On March 24, 2008, WikiLeaks obtained and placed the complete set of OT levels on their site, including the current "revised" version of OT VIII not previously publicly available. The Church of Scientology again verified the authenticity of these documents when they threatened legal action for copyright infringement if they were not removed. WikiLeaks refused, thus making all 612 pages of the OT materials that many Scientologists spent hundreds of thousands of dollars to see through the church available for free. The year prior, the church launched "The Basics" program to sell "revised" versions of Hubbard's books to parishioners, which were identical to the originals except for changes in punctuation. Parishioners were encouraged to purchase the same books repeatedly, which resembles how the church encouraged retaking the same OT courses before WikiLeaks made the OT materials available for free.

Jesse Prince, former second-in-command of Scientology's RTC, wrote that OT VIII was revised after early participants were "horribly upset" by the content. The OT VIII section has two parts: "original" and "new". The original section is identical to the Fishman version, while the subsequent "New" section is completely redacted and virtually unrecognizable when compared to the original that Fishman produced.

The revised version is dated 1991, which is three years after the initial rollout of OT VIII, and states that "It is not the original nor is it a perfect record", and claims that "any differences are extremely minor (if at all)." The author writes, "What is presented here are reconstructions of those materials by people who have trained and delivered them before leaving that organization. If the original materials should become available at a future date, a revision of this volume will done to include them." The document also includes a legal disclaimer that reads, "In the absence of the original materials, the following are presented on an 'as is' basis and are used at your own discretion. No warranty is conferred or implied."

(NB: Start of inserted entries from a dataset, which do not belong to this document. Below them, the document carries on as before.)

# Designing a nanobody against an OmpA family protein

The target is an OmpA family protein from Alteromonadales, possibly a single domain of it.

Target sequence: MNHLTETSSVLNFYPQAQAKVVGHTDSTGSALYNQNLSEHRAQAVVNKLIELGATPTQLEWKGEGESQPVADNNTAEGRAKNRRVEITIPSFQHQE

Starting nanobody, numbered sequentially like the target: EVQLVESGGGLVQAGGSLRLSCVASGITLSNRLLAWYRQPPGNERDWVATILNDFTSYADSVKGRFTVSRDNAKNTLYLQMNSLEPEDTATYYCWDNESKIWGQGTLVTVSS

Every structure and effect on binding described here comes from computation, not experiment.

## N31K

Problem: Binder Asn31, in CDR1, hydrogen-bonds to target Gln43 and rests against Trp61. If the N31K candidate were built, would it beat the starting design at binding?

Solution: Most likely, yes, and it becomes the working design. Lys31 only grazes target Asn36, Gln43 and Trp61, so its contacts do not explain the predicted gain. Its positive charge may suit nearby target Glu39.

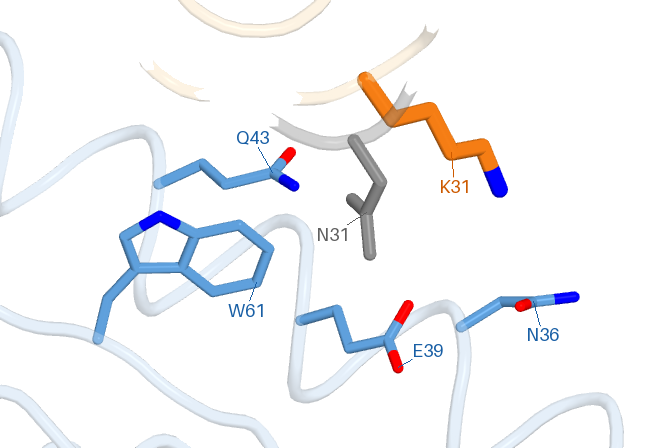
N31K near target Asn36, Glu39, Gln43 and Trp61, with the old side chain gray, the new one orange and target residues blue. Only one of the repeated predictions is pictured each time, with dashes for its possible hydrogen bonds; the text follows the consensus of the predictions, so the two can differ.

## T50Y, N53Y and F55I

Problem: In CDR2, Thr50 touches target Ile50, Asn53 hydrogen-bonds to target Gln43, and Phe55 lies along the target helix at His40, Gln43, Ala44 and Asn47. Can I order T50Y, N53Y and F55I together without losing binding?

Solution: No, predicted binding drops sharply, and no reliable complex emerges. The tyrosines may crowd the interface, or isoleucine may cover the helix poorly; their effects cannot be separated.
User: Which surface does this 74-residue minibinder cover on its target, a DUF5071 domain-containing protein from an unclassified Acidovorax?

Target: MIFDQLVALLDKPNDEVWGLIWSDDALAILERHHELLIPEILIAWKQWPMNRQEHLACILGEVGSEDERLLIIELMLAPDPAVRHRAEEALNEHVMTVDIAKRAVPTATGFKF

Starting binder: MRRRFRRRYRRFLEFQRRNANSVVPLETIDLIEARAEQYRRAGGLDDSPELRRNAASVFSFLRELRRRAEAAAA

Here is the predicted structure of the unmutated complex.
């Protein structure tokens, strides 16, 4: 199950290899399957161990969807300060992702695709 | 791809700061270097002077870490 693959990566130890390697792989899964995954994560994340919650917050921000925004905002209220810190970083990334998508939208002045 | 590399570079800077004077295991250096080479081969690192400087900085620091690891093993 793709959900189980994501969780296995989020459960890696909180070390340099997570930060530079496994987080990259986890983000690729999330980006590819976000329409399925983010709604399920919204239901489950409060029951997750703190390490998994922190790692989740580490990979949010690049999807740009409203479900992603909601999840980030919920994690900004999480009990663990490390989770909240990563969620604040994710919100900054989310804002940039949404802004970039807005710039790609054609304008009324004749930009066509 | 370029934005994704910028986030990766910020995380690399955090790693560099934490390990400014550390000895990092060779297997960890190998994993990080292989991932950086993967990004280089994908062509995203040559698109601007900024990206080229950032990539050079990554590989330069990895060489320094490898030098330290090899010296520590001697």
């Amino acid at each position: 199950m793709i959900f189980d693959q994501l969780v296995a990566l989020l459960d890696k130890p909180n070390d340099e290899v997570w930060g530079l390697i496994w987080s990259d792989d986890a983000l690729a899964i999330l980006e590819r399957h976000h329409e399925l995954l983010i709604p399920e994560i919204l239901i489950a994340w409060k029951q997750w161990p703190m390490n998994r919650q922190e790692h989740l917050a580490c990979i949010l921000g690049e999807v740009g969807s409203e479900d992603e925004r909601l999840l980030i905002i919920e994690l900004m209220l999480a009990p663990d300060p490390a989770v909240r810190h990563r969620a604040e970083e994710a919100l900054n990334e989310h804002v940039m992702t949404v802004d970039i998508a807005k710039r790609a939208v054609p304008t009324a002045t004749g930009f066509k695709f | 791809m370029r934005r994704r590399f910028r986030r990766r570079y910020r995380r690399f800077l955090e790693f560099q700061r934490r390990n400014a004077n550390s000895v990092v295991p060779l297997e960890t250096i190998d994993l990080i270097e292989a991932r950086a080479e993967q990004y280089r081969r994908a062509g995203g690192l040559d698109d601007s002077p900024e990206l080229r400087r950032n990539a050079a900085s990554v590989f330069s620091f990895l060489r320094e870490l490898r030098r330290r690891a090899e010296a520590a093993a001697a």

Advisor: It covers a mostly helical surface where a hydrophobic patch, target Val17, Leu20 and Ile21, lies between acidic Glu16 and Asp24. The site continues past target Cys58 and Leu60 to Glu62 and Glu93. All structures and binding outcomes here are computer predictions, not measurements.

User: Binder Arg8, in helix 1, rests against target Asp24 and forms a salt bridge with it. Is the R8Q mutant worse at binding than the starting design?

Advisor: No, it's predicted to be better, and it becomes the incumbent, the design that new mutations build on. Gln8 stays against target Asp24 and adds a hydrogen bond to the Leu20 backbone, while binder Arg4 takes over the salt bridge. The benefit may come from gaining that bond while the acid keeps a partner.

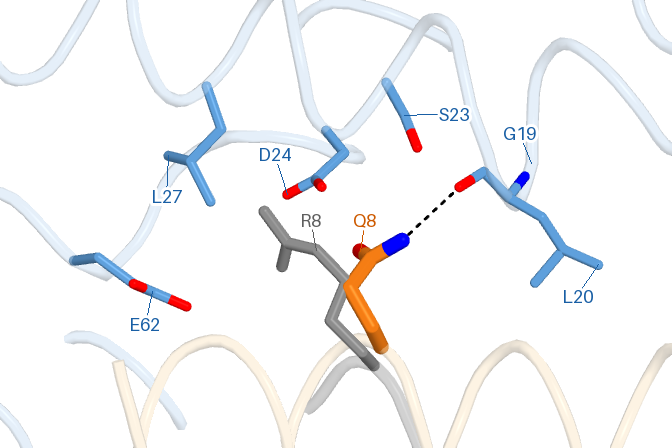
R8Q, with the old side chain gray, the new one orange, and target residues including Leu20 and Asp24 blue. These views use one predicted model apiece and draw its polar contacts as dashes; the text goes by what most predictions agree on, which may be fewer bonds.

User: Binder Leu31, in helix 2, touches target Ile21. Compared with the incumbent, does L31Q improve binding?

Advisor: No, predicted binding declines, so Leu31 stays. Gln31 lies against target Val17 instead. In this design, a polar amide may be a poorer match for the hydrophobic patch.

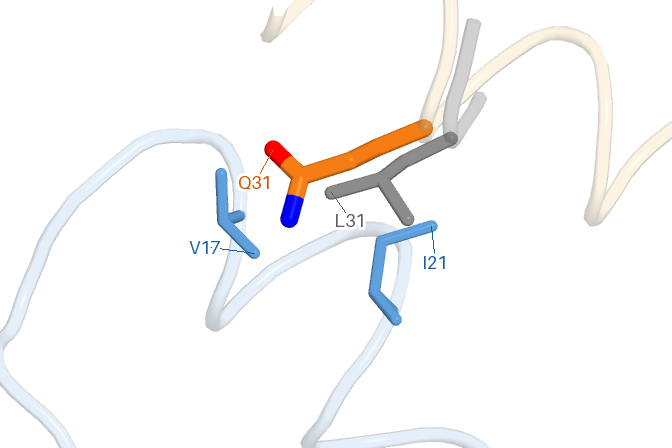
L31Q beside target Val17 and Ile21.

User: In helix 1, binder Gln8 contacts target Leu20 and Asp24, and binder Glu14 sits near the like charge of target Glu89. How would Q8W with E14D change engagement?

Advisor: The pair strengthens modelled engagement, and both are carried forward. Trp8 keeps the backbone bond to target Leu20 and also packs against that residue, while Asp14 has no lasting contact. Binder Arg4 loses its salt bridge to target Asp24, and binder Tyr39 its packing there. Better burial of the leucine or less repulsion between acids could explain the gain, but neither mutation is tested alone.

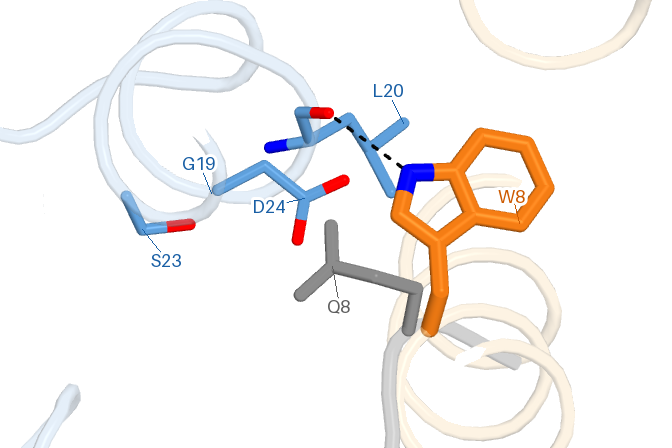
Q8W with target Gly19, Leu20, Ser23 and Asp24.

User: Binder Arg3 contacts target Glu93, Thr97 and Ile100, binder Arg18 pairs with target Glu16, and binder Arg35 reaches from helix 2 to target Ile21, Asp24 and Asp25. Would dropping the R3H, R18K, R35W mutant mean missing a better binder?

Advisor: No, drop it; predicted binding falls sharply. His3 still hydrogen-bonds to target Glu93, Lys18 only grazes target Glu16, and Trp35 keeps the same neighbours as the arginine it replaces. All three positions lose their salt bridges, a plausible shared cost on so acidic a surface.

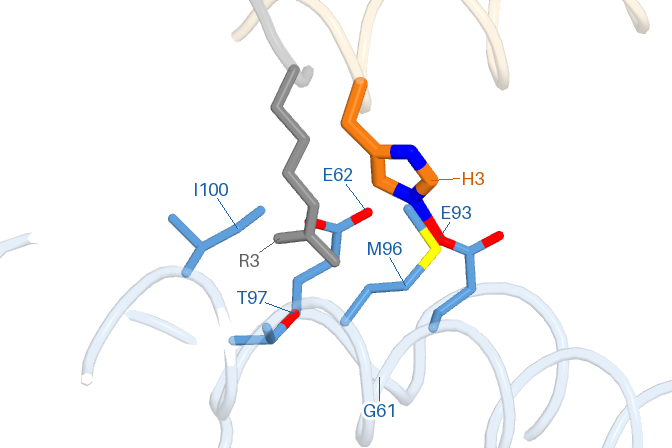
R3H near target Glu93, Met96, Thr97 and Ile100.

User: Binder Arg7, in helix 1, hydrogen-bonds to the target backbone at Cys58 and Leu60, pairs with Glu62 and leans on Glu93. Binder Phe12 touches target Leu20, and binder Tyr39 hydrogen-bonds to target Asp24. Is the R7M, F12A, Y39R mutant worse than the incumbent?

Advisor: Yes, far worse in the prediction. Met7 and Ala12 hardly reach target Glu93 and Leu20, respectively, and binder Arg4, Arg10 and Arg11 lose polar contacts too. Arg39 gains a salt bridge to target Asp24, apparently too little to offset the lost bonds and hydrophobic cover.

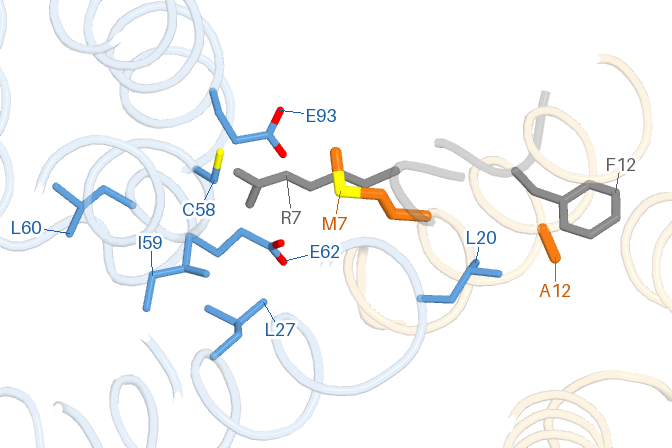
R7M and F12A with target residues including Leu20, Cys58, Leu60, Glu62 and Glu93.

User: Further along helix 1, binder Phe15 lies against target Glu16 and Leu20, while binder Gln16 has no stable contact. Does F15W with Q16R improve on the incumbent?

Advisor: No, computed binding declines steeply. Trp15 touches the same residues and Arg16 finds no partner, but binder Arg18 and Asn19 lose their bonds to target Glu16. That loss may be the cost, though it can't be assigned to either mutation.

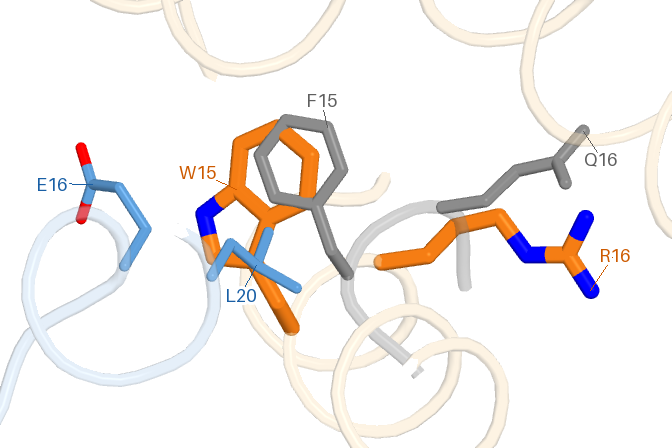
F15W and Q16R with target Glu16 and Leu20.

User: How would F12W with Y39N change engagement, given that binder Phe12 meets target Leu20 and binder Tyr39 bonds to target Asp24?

The author of the revised edition is not identified but, since it was written five years after his death, the current edition of OT VIII could not have been authored by L. Ron Hubbard.

The author states that the purpose of this auditing level is to learn the secret of the relationship between "the Supreme Being" and the Thetan. Both are infinite, but the Thetan is unable to perceive its infinite identity due to confusions and distortions caused by MEST (matter, energy, space, time). The purpose of this OT level is to remove those impediments and, thus, know one's identity from origin to infinity. The author states that anyone who is not "flat" on the previous OT levels should continue to retake them (presumably at full price) until they are. The author also states that this information is to remain confidential from "squirrels" or scientologists not in the church.